• [Material to process]

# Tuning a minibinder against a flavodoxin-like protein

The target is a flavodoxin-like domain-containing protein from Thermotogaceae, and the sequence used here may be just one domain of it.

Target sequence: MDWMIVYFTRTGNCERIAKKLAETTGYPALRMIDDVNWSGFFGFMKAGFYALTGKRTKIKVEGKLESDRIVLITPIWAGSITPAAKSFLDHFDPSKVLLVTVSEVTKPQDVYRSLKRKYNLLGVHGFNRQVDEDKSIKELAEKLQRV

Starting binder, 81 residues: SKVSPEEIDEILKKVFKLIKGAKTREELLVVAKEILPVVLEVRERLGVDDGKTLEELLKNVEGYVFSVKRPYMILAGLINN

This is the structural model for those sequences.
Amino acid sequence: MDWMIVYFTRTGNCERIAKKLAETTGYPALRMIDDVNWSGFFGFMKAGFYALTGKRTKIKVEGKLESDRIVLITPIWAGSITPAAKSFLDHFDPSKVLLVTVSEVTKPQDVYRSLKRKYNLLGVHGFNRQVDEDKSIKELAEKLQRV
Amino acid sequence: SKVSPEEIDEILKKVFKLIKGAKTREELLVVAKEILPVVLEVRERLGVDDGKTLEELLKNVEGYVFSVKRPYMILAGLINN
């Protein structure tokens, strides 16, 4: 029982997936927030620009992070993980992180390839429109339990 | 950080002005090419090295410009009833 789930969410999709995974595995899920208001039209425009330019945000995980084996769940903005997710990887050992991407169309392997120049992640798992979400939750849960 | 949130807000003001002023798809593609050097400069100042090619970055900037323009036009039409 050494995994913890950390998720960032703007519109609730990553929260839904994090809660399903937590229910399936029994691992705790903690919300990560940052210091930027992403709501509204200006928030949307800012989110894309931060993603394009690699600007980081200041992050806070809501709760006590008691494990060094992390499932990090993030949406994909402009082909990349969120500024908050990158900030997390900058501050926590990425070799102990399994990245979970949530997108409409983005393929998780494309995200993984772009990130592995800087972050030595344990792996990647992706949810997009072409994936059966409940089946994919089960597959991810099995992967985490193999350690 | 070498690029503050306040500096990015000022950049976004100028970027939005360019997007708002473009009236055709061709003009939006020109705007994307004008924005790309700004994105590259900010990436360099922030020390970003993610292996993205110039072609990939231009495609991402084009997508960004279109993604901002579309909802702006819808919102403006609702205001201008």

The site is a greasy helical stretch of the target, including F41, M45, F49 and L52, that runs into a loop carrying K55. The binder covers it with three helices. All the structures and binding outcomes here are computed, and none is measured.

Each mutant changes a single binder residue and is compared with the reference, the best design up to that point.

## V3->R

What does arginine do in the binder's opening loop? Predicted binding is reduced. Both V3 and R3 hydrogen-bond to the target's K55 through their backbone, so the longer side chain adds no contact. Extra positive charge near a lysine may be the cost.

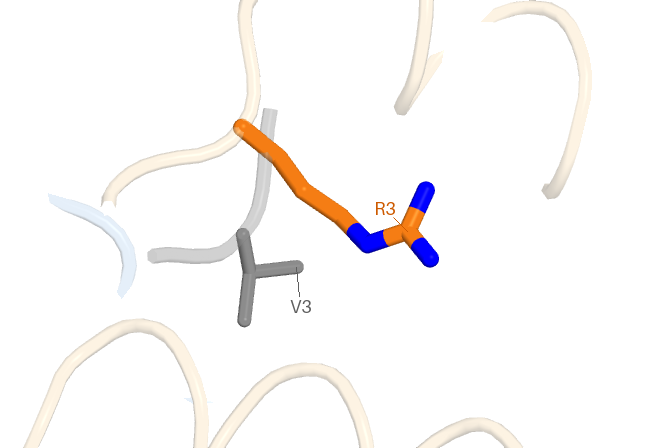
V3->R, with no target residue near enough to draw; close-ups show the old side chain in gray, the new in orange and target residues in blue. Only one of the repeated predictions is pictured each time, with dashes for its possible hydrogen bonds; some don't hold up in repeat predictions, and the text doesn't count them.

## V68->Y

• [Work instruction] An exact reprint of the records above is required, with all pictures left out.

• [Solution]
# Tuning a minibinder against a flavodoxin-like protein

The target is a flavodoxin-like domain-containing protein from Thermotogaceae, and the sequence used here may be just one domain of it.

Target sequence: MDWMIVYFTRTGNCERIAKKLAETTGYPALRMIDDVNWSGFFGFMKAGFYALTGKRTKIKVEGKLESDRIVLITPIWAGSITPAAKSFLDHFDPSKVLLVTVSEVTKPQDVYRSLKRKYNLLGVHGFNRQVDEDKSIKELAEKLQRV

Starting binder, 81 residues: SKVSPEEIDEILKKVFKLIKGAKTREELLVVAKEILPVVLEVRERLGVDDGKTLEELLKNVEGYVFSVKRPYMILAGLINN

This is the structural model for those sequences.
Amino acid sequence: MDWMIVYFTRTGNCERIAKKLAETTGYPALRMIDDVNWSGFFGFMKAGFYALTGKRTKIKVEGKLESDRIVLITPIWAGSITPAAKSFLDHFDPSKVLLVTVSEVTKPQDVYRSLKRKYNLLGVHGFNRQVDEDKSIKELAEKLQRV
Amino acid sequence: SKVSPEEIDEILKKVFKLIKGAKTREELLVVAKEILPVVLEVRERLGVDDGKTLEELLKNVEGYVFSVKRPYMILAGLINN
């Protein structure tokens, strides 16, 4: 029982997936927030620009992070993980992180390839429109339990 | 950080002005090419090295410009009833 789930969410999709995974595995899920208001039209425009330019945000995980084996769940903005997710990887050992991407169309392997120049992640798992979400939750849960 | 949130807000003001002023798809593609050097400069100042090619970055900037323009036009039409 050494995994913890950390998720960032703007519109609730990553929260839904994090809660399903937590229910399936029994691992705790903690919300990560940052210091930027992403709501509204200006928030949307800012989110894309931060993603394009690699600007980081200041992050806070809501709760006590008691494990060094992390499932990090993030949406994909402009082909990349969120500024908050990158900030997390900058501050926590990425070799102990399994990245979970949530997108409409983005393929998780494309995200993984772009990130592995800087972050030595344990792996990647992706949810997009072409994936059966409940089946994919089960597959991810099995992967985490193999350690 | 070498690029503050306040500096990015000022950049976004100028970027939005360019997007708002473009009236055709061709003009939006020109705007994307004008924005790309700004994105590259900010990436360099922030020390970003993610292996993205110039072609990939231009495609991402084009997508960004279109993604901002579309909802702006819808919102403006609702205001201008």

The site is a greasy helical stretch of the target, including F41, M45, F49 and L52, that runs into a loop carrying K55. The binder covers it with three helices. All the structures and binding outcomes here are computed, and none is measured.

Each mutant changes a single binder residue and is compared with the reference, the best design up to that point.

## V3->R

What does arginine do in the binder's opening loop? Predicted binding is reduced. Both V3 and R3 hydrogen-bond to the target's K55 through their backbone, so the longer side chain adds no contact. Extra positive charge near a lysine may be the cost.

V3->R, with no target residue near enough to draw; close-ups show the old side chain in gray, the new in orange and target residues in blue. Only one of the repeated predictions is pictured each time, with dashes for its possible hydrogen bonds; some don't hold up in repeat predictions, and the text doesn't count them.

## V68->Y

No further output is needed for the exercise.